Ahh yes.. Caribbean sailing.. 12- 15 knots of breeze with sunny skies and a few clouds to offset the incredible blue of the seas.. over 100 boats of all sizes ranging from the 100′ ICAP Leopard down to the Melges 24′ on 2 starting lines. So much to see and watch that paying attention to our boat and race can be difficult.

Antigua has always been a favorite regatta for me as we sailed here in the 70’s in small boats (Pearson 26, Soverel 26 and Metalmast 30) to compete. Most of the time sleeping on deck in the sails and waking to sounds of a quiet harbor. The sail down was the price to pay for a week of partying in the historic English Harbor Dockyard. Sailing in past the walls and forts that Lord Nelson used for defenses really brings history alive for me.. looking out from Fort Shirley and knowing all of the sailing ships that have passed that way in the last 1000 years is mesmerizing. On a clear day Guadeloupe is visible to the South and most days Montserrat shows her peaks clearly. Seeing the top of the volcano missing is humbling as well.. how this whole spaceship earth lives and breathes.. Wow!

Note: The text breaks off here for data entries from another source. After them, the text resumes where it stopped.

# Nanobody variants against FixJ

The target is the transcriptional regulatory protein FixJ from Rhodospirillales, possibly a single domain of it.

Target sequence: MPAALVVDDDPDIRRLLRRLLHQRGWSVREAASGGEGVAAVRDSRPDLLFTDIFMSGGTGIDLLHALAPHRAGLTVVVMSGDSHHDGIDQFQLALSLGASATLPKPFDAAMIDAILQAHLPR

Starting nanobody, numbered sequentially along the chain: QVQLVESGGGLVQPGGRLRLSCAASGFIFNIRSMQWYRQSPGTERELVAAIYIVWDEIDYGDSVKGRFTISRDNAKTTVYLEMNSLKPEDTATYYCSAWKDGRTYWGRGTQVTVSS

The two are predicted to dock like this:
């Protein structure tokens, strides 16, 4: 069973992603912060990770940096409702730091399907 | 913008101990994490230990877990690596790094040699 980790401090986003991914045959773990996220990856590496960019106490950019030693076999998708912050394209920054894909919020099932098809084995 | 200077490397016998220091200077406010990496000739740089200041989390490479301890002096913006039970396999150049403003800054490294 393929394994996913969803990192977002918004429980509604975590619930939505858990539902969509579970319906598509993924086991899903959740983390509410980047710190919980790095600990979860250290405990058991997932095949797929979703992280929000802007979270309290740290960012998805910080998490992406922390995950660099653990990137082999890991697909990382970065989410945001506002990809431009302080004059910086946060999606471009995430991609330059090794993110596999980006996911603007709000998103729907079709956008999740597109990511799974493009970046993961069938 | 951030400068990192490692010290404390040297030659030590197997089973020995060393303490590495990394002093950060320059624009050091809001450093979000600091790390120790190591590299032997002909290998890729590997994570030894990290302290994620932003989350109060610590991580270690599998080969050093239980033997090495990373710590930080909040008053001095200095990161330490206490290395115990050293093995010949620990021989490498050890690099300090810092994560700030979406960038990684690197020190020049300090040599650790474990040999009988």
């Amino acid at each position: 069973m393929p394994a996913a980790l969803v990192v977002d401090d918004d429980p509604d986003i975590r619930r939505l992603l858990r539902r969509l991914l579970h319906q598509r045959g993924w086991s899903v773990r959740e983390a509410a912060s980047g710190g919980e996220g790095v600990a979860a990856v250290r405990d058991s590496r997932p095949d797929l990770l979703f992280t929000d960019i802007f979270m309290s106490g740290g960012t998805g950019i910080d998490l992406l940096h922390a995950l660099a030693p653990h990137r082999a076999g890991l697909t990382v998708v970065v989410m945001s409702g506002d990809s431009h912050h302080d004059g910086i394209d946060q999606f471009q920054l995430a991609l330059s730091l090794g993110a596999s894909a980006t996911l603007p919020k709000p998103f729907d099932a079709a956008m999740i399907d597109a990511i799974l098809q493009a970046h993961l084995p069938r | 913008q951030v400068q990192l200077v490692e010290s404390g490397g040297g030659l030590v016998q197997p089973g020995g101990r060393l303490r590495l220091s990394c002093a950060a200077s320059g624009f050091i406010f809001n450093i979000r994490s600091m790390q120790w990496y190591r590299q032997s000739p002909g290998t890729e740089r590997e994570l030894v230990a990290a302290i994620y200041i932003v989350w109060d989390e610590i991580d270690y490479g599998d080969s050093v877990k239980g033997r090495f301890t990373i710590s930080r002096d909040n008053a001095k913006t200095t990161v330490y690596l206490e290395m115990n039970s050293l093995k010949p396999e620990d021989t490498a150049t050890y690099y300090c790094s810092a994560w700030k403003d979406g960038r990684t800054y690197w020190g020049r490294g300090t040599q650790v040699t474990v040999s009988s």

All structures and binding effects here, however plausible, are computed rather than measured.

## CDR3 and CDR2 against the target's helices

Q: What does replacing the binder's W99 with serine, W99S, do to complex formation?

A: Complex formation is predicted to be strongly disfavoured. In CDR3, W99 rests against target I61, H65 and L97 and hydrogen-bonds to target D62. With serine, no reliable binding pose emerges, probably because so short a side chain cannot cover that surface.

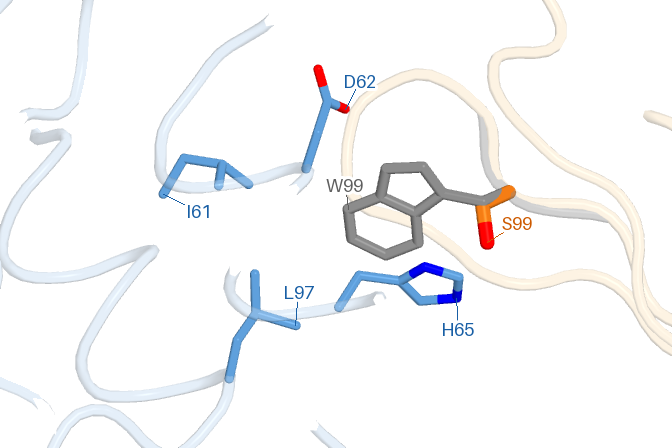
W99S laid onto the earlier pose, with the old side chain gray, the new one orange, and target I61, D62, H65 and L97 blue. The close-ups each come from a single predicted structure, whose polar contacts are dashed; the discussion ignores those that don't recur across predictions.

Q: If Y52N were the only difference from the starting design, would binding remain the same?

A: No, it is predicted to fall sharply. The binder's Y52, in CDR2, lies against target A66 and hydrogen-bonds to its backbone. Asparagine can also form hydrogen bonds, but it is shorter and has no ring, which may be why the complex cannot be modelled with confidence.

Back to racing, we sailed well in CSA class 4 and ended up the day with a 2nd and a 3rd to maintain a tie for 1st with the Melges 24. Tough boat to hold onto in certain conditions and hoping for a different course today (Tuesday) that will favor us and allow us to move up the standings. I always like being the “fox” though and becoming the “rabbit” too soon keeps us looking back and worrying.. so will take whatever we get.

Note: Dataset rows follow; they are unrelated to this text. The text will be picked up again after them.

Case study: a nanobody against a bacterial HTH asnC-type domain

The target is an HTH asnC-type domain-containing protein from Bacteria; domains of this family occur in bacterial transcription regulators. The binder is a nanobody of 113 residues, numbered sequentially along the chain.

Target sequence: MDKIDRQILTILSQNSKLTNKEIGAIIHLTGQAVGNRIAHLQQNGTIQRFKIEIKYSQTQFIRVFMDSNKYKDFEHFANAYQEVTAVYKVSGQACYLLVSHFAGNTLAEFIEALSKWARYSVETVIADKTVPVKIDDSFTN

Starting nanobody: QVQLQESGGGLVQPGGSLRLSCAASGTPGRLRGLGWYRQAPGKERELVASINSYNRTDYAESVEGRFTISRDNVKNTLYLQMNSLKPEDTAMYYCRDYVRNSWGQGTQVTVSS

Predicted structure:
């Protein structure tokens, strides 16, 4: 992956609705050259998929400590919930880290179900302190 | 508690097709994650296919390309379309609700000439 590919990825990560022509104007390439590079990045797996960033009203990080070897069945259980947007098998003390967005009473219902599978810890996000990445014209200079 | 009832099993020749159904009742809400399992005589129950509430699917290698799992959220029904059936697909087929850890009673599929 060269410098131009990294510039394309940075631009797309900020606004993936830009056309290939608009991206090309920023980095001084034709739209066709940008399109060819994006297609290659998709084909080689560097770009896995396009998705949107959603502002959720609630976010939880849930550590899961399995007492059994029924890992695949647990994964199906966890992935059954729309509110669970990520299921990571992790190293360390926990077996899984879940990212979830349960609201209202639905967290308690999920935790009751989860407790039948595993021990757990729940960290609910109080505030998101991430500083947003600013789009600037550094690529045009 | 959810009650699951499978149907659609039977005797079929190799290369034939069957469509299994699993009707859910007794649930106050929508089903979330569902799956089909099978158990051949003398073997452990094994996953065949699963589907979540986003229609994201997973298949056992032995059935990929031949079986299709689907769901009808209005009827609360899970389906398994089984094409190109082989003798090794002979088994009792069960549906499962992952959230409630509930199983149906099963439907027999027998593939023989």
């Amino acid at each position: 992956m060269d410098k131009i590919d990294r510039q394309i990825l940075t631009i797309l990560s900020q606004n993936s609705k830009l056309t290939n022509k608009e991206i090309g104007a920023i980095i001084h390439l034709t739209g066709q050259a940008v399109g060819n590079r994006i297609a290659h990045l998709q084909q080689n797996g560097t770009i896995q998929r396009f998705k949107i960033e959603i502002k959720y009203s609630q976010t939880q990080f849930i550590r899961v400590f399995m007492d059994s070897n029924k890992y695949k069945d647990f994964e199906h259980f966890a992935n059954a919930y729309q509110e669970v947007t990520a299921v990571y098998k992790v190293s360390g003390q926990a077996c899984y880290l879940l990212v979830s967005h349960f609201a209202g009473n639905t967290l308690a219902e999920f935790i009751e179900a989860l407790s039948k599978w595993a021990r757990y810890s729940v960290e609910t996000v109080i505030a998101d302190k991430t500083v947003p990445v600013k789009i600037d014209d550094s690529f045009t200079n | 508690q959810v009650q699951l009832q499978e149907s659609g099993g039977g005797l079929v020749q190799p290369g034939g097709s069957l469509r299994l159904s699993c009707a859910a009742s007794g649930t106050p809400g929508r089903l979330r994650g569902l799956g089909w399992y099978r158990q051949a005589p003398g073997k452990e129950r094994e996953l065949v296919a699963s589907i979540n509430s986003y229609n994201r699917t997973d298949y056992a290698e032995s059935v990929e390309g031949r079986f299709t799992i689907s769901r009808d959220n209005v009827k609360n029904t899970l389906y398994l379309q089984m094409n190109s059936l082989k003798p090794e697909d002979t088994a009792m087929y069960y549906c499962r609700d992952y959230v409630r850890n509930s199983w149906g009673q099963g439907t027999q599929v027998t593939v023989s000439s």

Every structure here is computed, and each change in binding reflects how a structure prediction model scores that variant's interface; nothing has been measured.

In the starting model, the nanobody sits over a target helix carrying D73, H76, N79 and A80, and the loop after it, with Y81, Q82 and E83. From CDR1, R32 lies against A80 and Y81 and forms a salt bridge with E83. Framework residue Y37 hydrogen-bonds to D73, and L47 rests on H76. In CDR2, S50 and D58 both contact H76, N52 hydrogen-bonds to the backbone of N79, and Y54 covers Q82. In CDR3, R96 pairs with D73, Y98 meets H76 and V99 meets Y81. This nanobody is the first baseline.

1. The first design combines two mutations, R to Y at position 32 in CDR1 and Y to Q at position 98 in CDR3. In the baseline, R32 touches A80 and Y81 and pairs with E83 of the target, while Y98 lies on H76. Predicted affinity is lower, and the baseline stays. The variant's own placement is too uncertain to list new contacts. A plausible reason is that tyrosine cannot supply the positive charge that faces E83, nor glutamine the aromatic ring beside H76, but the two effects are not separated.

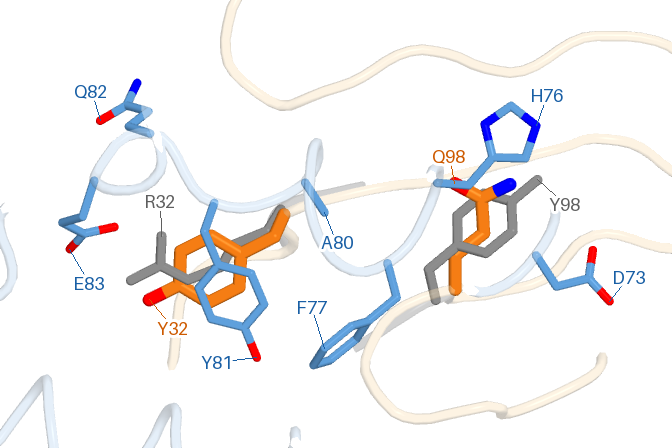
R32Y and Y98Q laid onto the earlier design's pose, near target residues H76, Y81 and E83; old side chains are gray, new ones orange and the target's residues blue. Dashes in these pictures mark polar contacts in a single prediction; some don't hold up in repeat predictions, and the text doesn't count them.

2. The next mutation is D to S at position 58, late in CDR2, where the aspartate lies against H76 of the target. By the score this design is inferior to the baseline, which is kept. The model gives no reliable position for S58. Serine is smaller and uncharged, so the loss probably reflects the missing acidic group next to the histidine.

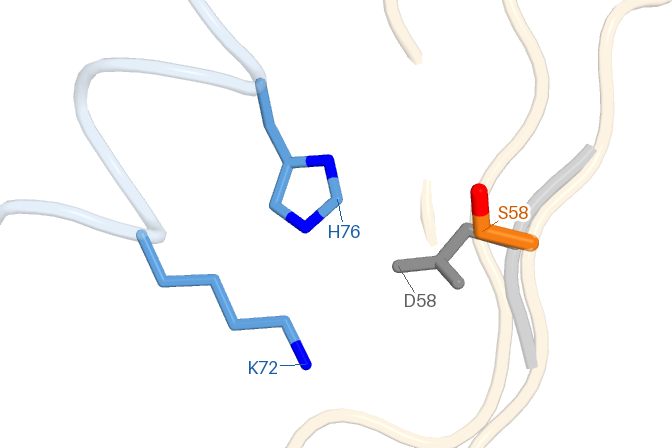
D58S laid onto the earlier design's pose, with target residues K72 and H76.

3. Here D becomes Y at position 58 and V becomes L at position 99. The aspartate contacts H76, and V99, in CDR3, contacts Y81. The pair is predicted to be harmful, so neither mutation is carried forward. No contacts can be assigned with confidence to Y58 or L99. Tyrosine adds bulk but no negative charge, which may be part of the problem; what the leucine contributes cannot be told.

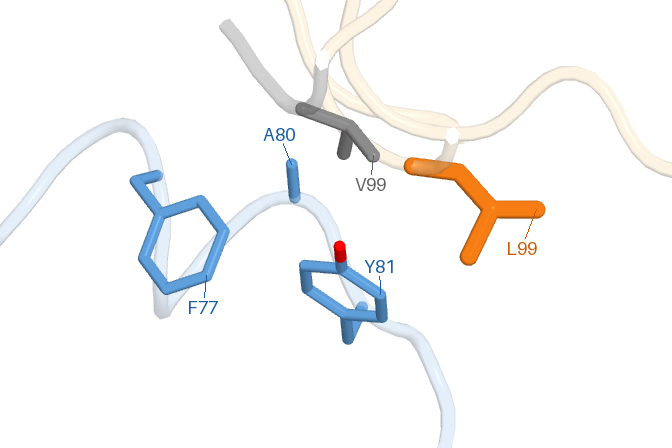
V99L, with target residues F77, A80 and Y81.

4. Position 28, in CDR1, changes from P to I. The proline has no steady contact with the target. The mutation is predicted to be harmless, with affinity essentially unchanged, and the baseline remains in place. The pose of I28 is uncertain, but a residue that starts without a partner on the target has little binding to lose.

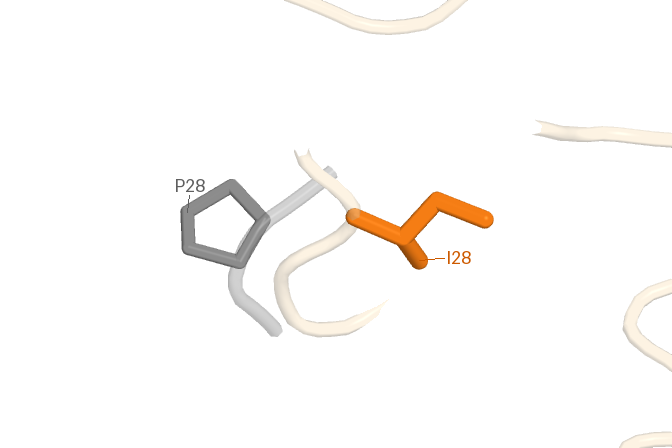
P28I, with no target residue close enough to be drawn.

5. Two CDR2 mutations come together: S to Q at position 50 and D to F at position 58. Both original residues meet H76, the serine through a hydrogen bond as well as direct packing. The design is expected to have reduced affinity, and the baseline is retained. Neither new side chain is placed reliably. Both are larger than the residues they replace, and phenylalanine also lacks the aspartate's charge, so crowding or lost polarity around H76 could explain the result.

Wednesday is Lay Day with relaxing and sleeping for some and racing in the Nonesuch Bay Challenge at Pigeon Beach for us. I have been invited and will sail against my brother Peter and other great sailors with my son Kai crewing for me. Our 3rd crew is our skipper and host on “High Tension”- Bernie Evan-Wong and we are looking forward to some fun and relaxing harbor sailing. This takes place within view of the beach and amongst anchored boats and spectating dinghies so mistakes are public knowledge and the crowds laughter can be heard easily when we mess up.

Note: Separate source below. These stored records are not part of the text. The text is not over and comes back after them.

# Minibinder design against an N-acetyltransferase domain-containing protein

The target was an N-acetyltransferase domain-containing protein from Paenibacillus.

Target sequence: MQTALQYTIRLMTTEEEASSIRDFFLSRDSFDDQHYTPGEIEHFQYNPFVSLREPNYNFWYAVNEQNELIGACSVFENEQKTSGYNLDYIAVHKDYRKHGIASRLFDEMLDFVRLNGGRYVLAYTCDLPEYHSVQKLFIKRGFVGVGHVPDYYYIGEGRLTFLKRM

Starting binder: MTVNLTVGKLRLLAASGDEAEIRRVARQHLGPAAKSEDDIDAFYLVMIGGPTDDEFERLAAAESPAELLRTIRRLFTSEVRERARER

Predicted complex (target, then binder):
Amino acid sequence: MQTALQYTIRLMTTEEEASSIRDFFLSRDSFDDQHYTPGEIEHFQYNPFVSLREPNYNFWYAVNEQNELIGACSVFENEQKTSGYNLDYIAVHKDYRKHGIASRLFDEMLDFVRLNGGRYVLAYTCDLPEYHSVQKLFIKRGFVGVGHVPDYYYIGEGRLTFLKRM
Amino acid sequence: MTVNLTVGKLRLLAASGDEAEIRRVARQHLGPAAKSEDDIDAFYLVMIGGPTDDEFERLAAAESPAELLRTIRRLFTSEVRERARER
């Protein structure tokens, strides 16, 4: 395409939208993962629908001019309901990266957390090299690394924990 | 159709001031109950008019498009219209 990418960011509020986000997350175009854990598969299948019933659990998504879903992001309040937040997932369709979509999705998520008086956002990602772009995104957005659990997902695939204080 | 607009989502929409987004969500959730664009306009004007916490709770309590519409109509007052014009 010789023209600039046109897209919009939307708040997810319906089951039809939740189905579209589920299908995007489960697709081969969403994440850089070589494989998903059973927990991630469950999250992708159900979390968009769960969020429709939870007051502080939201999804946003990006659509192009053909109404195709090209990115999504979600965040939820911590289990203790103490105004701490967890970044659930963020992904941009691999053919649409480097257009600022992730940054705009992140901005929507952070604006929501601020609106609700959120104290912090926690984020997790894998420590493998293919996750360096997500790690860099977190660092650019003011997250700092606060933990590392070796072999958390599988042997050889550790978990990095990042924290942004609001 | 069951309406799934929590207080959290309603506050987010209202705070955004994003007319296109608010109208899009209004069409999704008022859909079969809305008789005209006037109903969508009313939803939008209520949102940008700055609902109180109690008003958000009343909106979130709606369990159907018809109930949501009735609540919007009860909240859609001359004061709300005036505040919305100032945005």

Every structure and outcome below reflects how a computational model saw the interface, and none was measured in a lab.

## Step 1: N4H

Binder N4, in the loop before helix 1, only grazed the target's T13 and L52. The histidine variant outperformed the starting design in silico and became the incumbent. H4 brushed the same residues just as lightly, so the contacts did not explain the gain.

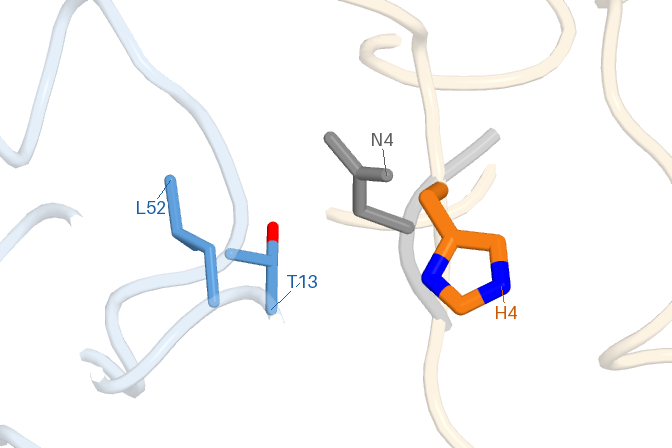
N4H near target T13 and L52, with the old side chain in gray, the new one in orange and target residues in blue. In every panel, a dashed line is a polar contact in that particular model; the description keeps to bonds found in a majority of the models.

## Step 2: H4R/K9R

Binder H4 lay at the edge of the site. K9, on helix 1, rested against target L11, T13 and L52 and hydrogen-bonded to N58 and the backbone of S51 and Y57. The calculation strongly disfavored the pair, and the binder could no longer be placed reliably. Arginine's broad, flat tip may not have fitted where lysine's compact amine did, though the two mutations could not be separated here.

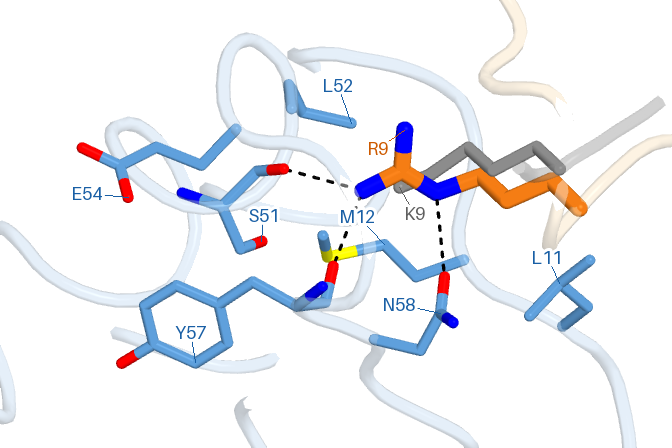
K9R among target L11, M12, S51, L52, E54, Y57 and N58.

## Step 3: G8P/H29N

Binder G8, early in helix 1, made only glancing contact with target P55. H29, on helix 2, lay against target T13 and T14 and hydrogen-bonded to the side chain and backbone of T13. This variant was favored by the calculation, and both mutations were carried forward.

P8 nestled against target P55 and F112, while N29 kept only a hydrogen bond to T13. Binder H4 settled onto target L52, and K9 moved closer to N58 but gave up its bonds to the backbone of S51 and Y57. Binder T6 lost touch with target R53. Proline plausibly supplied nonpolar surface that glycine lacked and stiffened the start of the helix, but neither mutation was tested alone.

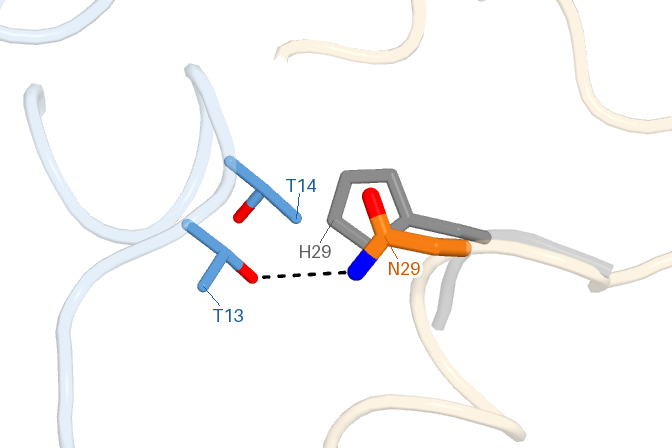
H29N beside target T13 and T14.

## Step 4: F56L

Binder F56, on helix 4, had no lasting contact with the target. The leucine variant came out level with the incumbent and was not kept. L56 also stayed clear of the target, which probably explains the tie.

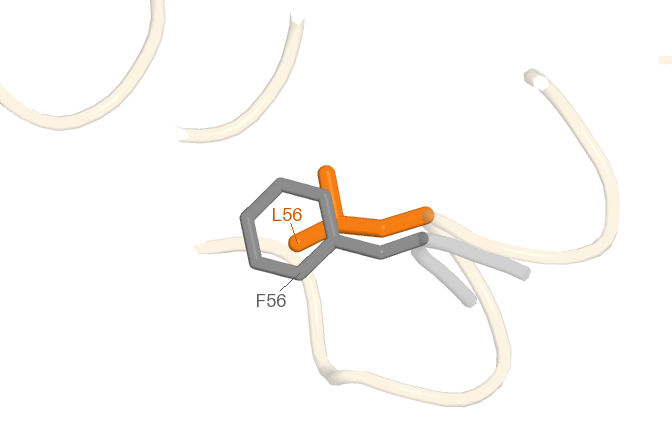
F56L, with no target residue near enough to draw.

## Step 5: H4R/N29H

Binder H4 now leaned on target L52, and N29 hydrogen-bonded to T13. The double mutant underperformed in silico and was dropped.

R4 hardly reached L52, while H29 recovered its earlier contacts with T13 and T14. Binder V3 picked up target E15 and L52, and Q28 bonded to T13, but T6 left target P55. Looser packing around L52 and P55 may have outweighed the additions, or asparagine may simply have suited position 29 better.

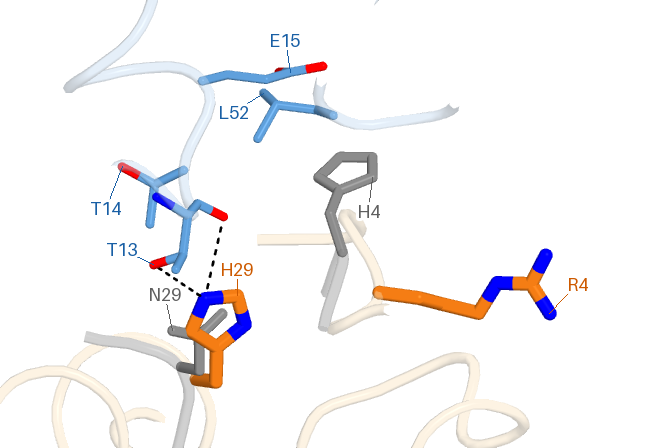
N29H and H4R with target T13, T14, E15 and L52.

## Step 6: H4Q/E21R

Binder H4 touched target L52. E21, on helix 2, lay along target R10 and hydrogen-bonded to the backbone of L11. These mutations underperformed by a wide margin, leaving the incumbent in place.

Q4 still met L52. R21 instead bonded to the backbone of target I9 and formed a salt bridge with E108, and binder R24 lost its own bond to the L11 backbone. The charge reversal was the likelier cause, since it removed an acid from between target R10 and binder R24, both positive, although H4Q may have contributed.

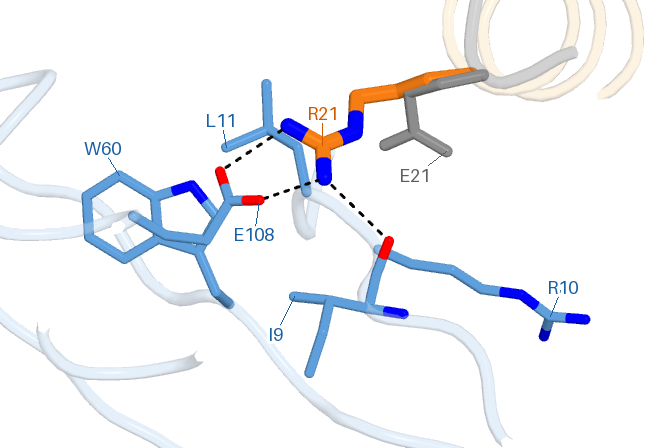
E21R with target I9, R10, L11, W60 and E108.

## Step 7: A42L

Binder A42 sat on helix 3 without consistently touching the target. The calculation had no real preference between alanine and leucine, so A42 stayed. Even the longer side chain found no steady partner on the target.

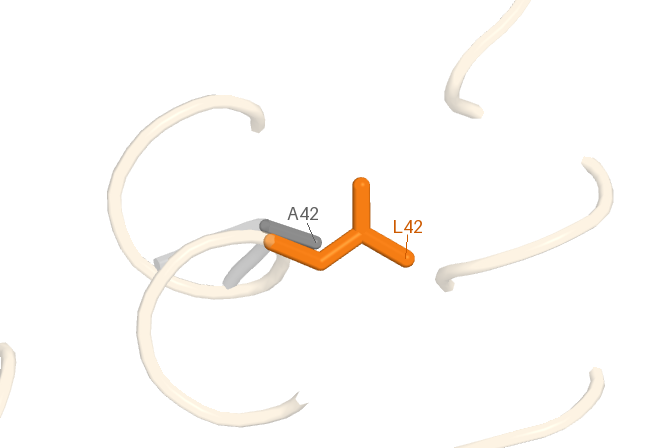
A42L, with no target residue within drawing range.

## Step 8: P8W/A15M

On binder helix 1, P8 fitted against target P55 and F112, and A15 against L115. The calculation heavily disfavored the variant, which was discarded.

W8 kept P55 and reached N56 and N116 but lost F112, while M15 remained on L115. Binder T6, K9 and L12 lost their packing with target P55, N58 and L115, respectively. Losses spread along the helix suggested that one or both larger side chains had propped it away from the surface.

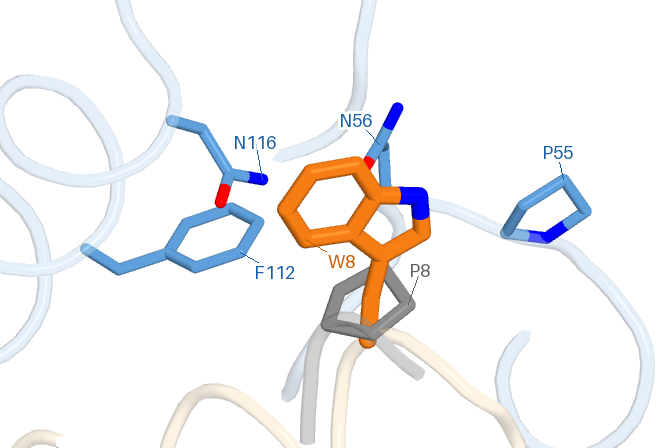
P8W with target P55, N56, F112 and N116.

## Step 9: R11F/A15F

Last night we were treated to Shannon Falcone speaking about his experience as the forward grinder on the winning America’s Cup catamaran Oracle Team USA- very cool the takeaways that he spoke of. Caribbean sailors have the key sailing ingredients in the best waters to train and only need to be like a “sponge” as so many opportunities come to our shores. Be willing to do any job on board and the ladder of success will unfold to unbelievable heights. Key point was to be likable by the team and part of the team rather than trying to be better than your crew- pointy heads get sanded down in the real world as no one wants to be around that type. All good stuff for sailors young and old- as well as the kids in the region that most people the world over want to sail in- don’t forget our real treasures- the ocean and our youth. Thanks Shannon… you are a great ambassador. Count me in for The LIFT Project.. too long ignored.. time to bring the kids with us!

Off to the races! More later… from “a lucky guy sailing with his kid”.. pinch me..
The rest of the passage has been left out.